Mas há outros lugares que chamam a atenção por sua peculiaridade; e o amor me levou a conhecer um destes lugares.

Cidade de drásticos contrastes, íngremes ladeiras, ruas apertadas e casas de fachada precária. De um lado - ponto extremo - glamour, riqueza, casas estruturadas em condomínios luxuosos. De outro, ruas com buracos que podem nos transportar para o Japão sem escalas; falta de calçadas, pedestres e crianças nas ruas e pasme, postes no meio da rua; isso mesmo, no meio da rua. Por isso, não se assuste se um motorista bater num poste, nesta cidade ele não pode ser considerado propriamente um “barbeiro”!

E o exotismo deste lugar às vezes chega parecer infinito. É quase surreal a construção que está sendo terminada às margens do Tietê. A princípio parecia um alojamento para funcionários das obras próximas, mas aos poucos o prédio foi tomando forma e, acredite, trata-se de um motel; é, um motel às margens do romântico e límpido Rio Tietê, para que os amantes possam se sentir como em Veneza. Creio eu...

De um ponto alto da cidade podemos avistar um enorme lago, tão profundo que dizem que daqui a alguns anos irá engolir a cidade inteira. Lenda ou boatos à parte, a verdade é que tal lago poderia ser fonte de lazer, turismo e orgulho; no entanto está ocultado por um lixão, que compromete não só a beleza, mas também a saúde deste lago. Este lixão já foi objeto de desejo de extensas reportagens, discussões e análises; até hoje ele continua lá, tanta agitação e nada resolvido.

Mas nossa adorável — por que não? — cidade não pára, e em sua lista de excentricidades. Há, também, um sem número de “apelos ao consumo” que batem à porta das cassas, como os vendedores de ovos, sabão e produtos de limpeza, colchões, frutas e verduras, entre outros milhares de produtos, que insistem em acordar os moradores aos finais de semana com aqueles auto-falantes e suas frases feitas:“Leva ovos extra fresquinho, uma dúzia por um e cinqüenta...”
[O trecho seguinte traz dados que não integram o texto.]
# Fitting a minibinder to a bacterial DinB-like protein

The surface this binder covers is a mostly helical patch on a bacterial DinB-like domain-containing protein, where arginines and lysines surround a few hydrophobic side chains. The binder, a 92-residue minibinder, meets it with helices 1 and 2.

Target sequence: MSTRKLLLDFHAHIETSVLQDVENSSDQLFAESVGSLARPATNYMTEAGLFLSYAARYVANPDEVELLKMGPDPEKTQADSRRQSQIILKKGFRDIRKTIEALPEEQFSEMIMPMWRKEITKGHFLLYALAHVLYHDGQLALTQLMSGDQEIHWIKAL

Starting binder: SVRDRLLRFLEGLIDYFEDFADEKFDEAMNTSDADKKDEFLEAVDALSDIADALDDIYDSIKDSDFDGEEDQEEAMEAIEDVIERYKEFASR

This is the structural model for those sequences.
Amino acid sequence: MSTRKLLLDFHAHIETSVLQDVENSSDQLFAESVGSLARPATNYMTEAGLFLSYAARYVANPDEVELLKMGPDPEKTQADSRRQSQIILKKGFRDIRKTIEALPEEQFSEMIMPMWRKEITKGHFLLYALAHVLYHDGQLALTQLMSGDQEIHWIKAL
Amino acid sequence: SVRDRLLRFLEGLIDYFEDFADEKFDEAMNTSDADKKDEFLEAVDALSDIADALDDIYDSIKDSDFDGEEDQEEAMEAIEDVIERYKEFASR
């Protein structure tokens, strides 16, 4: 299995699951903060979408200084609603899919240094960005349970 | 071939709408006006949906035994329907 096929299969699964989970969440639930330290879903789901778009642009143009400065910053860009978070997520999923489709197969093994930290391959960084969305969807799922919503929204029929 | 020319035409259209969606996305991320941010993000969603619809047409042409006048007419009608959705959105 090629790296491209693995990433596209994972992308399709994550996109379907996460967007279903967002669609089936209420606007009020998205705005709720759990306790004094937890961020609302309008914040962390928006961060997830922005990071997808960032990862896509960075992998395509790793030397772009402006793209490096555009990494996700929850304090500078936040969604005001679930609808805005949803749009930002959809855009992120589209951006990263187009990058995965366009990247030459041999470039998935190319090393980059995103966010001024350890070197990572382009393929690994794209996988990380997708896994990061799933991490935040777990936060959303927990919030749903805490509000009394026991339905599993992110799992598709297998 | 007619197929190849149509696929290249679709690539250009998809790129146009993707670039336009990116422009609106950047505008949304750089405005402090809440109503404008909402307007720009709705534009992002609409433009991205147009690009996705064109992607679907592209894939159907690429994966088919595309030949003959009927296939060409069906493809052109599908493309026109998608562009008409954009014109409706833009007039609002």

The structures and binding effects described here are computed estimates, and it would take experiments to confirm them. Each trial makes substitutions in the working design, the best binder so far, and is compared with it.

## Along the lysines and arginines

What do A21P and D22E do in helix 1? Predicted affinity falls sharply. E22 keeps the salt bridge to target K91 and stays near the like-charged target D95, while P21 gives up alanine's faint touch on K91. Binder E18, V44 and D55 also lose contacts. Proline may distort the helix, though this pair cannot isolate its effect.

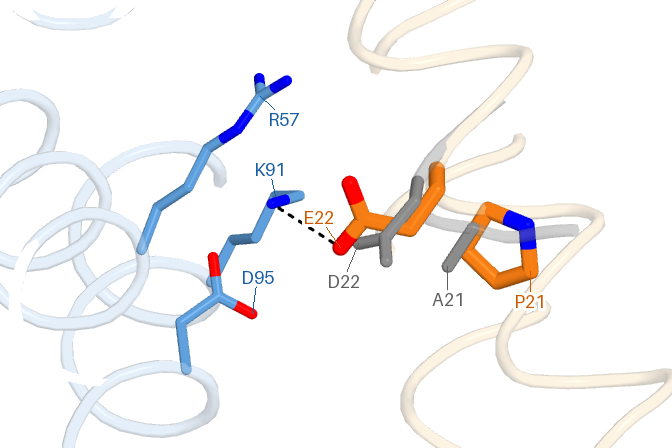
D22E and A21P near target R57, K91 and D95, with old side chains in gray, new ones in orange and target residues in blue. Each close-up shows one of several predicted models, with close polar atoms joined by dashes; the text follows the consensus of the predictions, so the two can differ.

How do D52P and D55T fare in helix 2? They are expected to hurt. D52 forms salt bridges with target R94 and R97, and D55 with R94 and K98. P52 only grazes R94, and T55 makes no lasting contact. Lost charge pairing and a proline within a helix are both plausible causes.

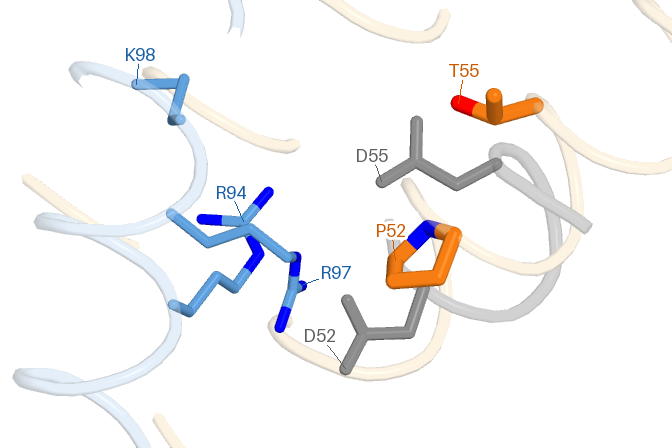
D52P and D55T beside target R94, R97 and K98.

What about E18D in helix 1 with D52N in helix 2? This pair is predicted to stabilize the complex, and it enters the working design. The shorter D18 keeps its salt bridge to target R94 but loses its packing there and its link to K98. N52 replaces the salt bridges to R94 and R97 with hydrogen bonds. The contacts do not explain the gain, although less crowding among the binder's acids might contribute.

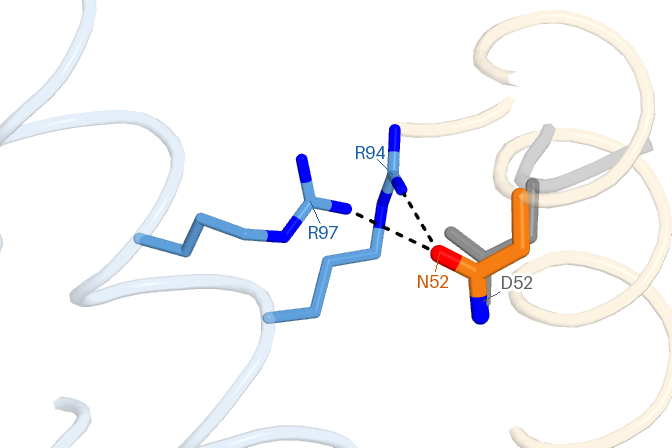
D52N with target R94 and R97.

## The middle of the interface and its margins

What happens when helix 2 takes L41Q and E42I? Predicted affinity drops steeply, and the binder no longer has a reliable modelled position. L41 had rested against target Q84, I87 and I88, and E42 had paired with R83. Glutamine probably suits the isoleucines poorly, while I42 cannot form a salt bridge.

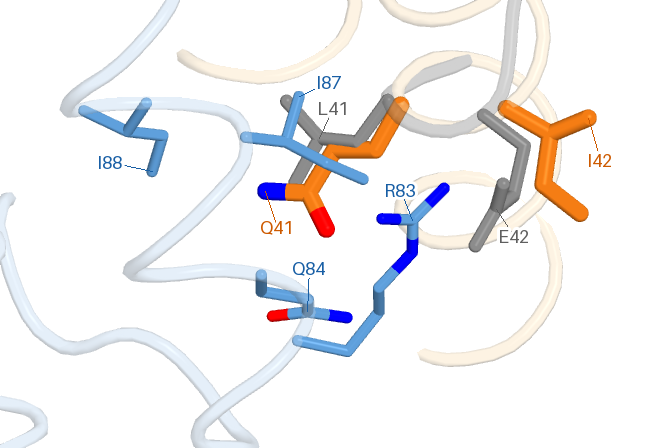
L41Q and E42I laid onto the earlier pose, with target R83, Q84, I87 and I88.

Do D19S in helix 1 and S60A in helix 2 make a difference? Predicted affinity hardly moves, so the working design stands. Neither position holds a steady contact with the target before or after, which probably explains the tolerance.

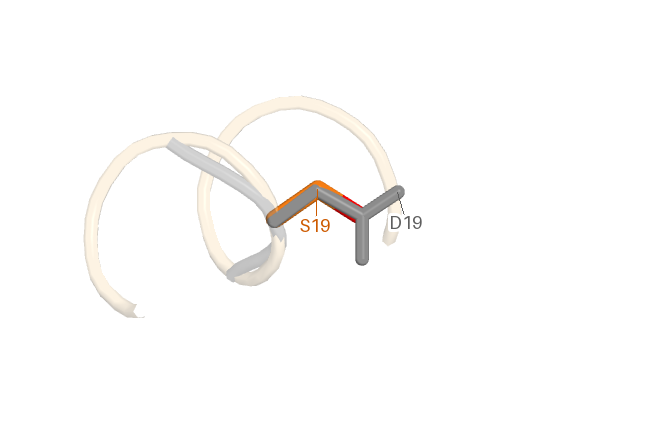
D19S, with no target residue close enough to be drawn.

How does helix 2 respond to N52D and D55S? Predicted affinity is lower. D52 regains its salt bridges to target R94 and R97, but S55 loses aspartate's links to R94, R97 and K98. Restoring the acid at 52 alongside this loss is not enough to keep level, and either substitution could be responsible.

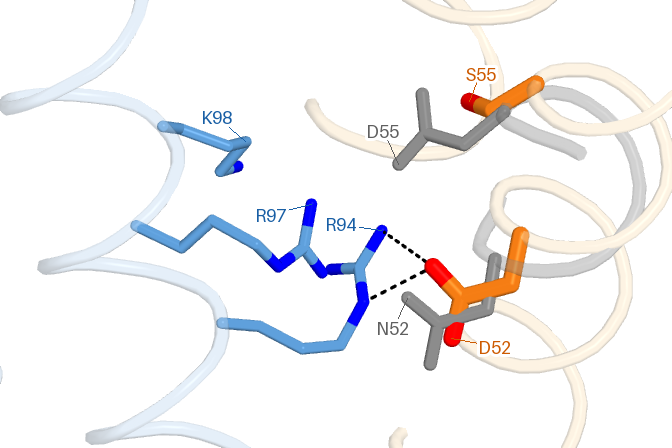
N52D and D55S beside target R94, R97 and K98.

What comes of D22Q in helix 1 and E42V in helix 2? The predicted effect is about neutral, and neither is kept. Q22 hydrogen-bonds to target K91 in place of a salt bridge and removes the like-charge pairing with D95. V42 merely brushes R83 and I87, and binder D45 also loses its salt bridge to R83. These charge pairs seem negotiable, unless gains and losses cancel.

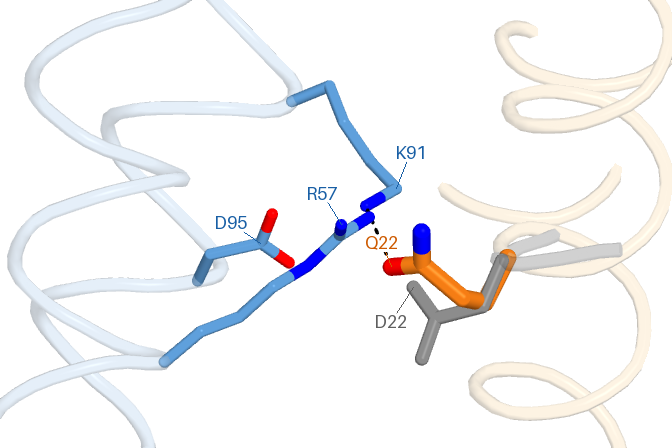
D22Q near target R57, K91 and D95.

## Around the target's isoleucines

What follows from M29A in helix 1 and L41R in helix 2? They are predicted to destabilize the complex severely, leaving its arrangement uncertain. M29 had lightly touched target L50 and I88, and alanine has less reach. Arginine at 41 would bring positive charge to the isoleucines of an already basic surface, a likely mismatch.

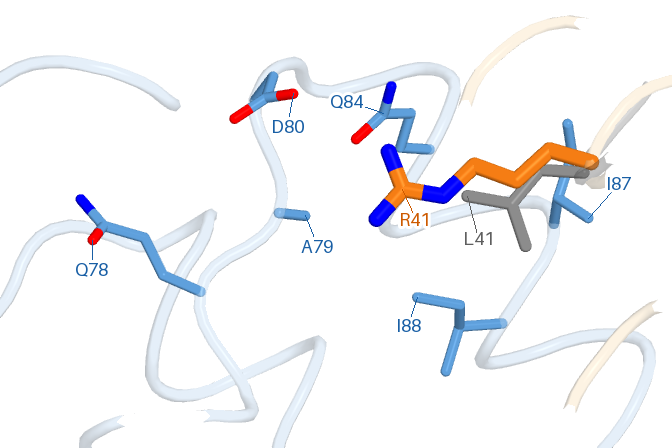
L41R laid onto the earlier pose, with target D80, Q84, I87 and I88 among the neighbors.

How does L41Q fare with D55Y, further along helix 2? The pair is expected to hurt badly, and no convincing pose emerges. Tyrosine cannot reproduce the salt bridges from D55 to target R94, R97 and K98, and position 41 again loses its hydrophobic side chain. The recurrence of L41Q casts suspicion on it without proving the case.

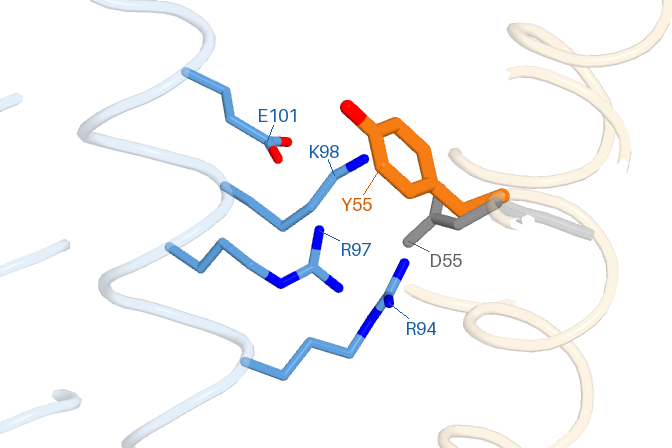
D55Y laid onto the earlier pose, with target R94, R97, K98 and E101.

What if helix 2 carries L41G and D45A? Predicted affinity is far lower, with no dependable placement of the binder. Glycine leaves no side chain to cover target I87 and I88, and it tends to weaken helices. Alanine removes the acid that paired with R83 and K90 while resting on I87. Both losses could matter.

Mas dentre todos estes operários da economia informal houve um que se destacou com menção honrosa por sua criatividade e chatice extremas. Falo de Paulinho Guerreiro — o vendedor de pães — surgiu da mesma forma que desapareceu, num estalo de dedos; mas sua breve passagem ficará para sempre na lembrança dos moradores das ruas por onde passou, com seus dizeres diferentes e pretensiosos, como “ ... compre o pãozinho Guerreiro, 10 por 70 centavos.”; ou quando resolvia atacar de dublê de cantor: “ Psiu, psiu, coisinha linda do bumbum empinadinho...”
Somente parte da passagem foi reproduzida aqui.